# EXERCISE INSTRUCTIONS
Retype the records below exactly as they stand, but with no images.

[Collected data]
####

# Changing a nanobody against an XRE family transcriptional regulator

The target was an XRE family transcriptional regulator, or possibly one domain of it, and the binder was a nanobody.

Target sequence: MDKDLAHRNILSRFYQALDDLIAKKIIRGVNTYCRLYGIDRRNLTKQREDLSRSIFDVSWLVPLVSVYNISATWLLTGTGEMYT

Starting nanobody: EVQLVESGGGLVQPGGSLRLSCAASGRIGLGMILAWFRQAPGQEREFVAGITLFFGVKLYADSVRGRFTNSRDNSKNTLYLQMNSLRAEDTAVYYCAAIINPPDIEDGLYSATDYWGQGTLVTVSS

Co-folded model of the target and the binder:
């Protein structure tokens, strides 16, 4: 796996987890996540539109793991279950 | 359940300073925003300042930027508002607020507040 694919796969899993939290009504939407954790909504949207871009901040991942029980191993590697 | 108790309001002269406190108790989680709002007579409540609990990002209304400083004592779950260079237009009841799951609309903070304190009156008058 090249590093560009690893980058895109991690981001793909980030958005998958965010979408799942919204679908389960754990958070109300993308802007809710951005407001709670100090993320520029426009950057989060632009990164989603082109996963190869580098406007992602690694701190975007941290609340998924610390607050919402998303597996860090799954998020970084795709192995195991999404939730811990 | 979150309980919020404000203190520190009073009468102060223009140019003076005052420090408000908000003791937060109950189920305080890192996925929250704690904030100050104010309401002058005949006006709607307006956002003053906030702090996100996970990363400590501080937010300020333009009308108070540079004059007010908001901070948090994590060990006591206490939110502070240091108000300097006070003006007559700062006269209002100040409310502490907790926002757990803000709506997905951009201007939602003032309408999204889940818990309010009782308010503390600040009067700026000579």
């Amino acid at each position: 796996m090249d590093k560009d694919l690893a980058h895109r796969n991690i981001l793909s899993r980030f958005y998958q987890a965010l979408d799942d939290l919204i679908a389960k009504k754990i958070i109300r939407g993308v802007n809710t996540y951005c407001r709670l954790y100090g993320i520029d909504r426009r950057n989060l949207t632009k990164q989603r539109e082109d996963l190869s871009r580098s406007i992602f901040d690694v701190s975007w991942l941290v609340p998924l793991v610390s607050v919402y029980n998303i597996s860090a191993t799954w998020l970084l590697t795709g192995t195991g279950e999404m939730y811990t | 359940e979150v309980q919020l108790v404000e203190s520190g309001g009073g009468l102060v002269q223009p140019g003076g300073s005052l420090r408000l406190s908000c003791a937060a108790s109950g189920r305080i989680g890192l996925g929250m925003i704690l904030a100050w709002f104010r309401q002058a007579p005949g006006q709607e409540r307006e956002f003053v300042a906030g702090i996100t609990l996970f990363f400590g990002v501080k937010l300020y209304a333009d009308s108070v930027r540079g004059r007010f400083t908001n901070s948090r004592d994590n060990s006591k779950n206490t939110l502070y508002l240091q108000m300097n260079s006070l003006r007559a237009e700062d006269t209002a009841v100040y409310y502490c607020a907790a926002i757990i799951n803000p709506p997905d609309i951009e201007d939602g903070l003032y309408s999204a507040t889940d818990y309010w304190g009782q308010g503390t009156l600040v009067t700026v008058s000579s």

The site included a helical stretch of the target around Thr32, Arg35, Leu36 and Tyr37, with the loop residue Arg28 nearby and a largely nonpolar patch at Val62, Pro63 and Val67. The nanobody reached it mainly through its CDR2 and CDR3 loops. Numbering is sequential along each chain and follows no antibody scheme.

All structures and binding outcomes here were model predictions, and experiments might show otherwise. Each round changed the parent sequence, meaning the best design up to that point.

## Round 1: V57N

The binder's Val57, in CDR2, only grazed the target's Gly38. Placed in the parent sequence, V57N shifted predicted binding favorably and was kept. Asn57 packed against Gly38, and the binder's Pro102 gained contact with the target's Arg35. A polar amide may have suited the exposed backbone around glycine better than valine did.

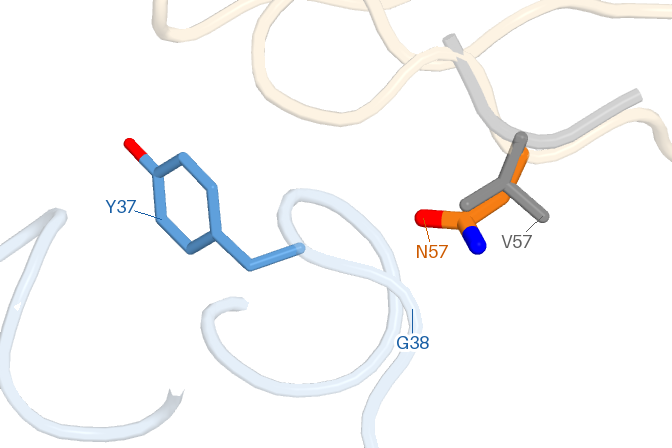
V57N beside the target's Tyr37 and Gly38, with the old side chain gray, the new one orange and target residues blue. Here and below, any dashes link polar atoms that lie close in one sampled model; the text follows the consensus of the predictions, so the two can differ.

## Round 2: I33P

####

# TASK RESPONSE
# Changing a nanobody against an XRE family transcriptional regulator

The target was an XRE family transcriptional regulator, or possibly one domain of it, and the binder was a nanobody.

Target sequence: MDKDLAHRNILSRFYQALDDLIAKKIIRGVNTYCRLYGIDRRNLTKQREDLSRSIFDVSWLVPLVSVYNISATWLLTGTGEMYT

Starting nanobody: EVQLVESGGGLVQPGGSLRLSCAASGRIGLGMILAWFRQAPGQEREFVAGITLFFGVKLYADSVRGRFTNSRDNSKNTLYLQMNSLRAEDTAVYYCAAIINPPDIEDGLYSATDYWGQGTLVTVSS

Co-folded model of the target and the binder:
């Protein structure tokens, strides 16, 4: 796996987890996540539109793991279950 | 359940300073925003300042930027508002607020507040 694919796969899993939290009504939407954790909504949207871009901040991942029980191993590697 | 108790309001002269406190108790989680709002007579409540609990990002209304400083004592779950260079237009009841799951609309903070304190009156008058 090249590093560009690893980058895109991690981001793909980030958005998958965010979408799942919204679908389960754990958070109300993308802007809710951005407001709670100090993320520029426009950057989060632009990164989603082109996963190869580098406007992602690694701190975007941290609340998924610390607050919402998303597996860090799954998020970084795709192995195991999404939730811990 | 979150309980919020404000203190520190009073009468102060223009140019003076005052420090408000908000003791937060109950189920305080890192996925929250704690904030100050104010309401002058005949006006709607307006956002003053906030702090996100996970990363400590501080937010300020333009009308108070540079004059007010908001901070948090994590060990006591206490939110502070240091108000300097006070003006007559700062006269209002100040409310502490907790926002757990803000709506997905951009201007939602003032309408999204889940818990309010009782308010503390600040009067700026000579």
């Amino acid at each position: 796996m090249d590093k560009d694919l690893a980058h895109r796969n991690i981001l793909s899993r980030f958005y998958q987890a965010l979408d799942d939290l919204i679908a389960k009504k754990i958070i109300r939407g993308v802007n809710t996540y951005c407001r709670l954790y100090g993320i520029d909504r426009r950057n989060l949207t632009k990164q989603r539109e082109d996963l190869s871009r580098s406007i992602f901040d690694v701190s975007w991942l941290v609340p998924l793991v610390s607050v919402y029980n998303i597996s860090a191993t799954w998020l970084l590697t795709g192995t195991g279950e999404m939730y811990t | 359940e979150v309980q919020l108790v404000e203190s520190g309001g009073g009468l102060v002269q223009p140019g003076g300073s005052l420090r408000l406190s908000c003791a937060a108790s109950g189920r305080i989680g890192l996925g929250m925003i704690l904030a100050w709002f104010r309401q002058a007579p005949g006006q709607e409540r307006e956002f003053v300042a906030g702090i996100t609990l996970f990363f400590g990002v501080k937010l300020y209304a333009d009308s108070v930027r540079g004059r007010f400083t908001n901070s948090r004592d994590n060990s006591k779950n206490t939110l502070y508002l240091q108000m300097n260079s006070l003006r007559a237009e700062d006269t209002a009841v100040y409310y502490c607020a907790a926002i757990i799951n803000p709506p997905d609309i951009e201007d939602g903070l003032y309408s999204a507040t889940d818990y309010w304190g009782q308010g503390t009156l600040v009067t700026v008058s000579s």

The site included a helical stretch of the target around Thr32, Arg35, Leu36 and Tyr37, with the loop residue Arg28 nearby and a largely nonpolar patch at Val62, Pro63 and Val67. The nanobody reached it mainly through its CDR2 and CDR3 loops. Numbering is sequential along each chain and follows no antibody scheme.

All structures and binding outcomes here were model predictions, and experiments might show otherwise. Each round changed the parent sequence, meaning the best design up to that point.

## Round 1: V57N

The binder's Val57, in CDR2, only grazed the target's Gly38. Placed in the parent sequence, V57N shifted predicted binding favorably and was kept. Asn57 packed against Gly38, and the binder's Pro102 gained contact with the target's Arg35. A polar amide may have suited the exposed backbone around glycine better than valine did.

V57N beside the target's Tyr37 and Gly38, with the old side chain gray, the new one orange and target residues blue. Here and below, any dashes link polar atoms that lie close in one sampled model; the text follows the consensus of the predictions, so the two can differ.

## Round 2: I33P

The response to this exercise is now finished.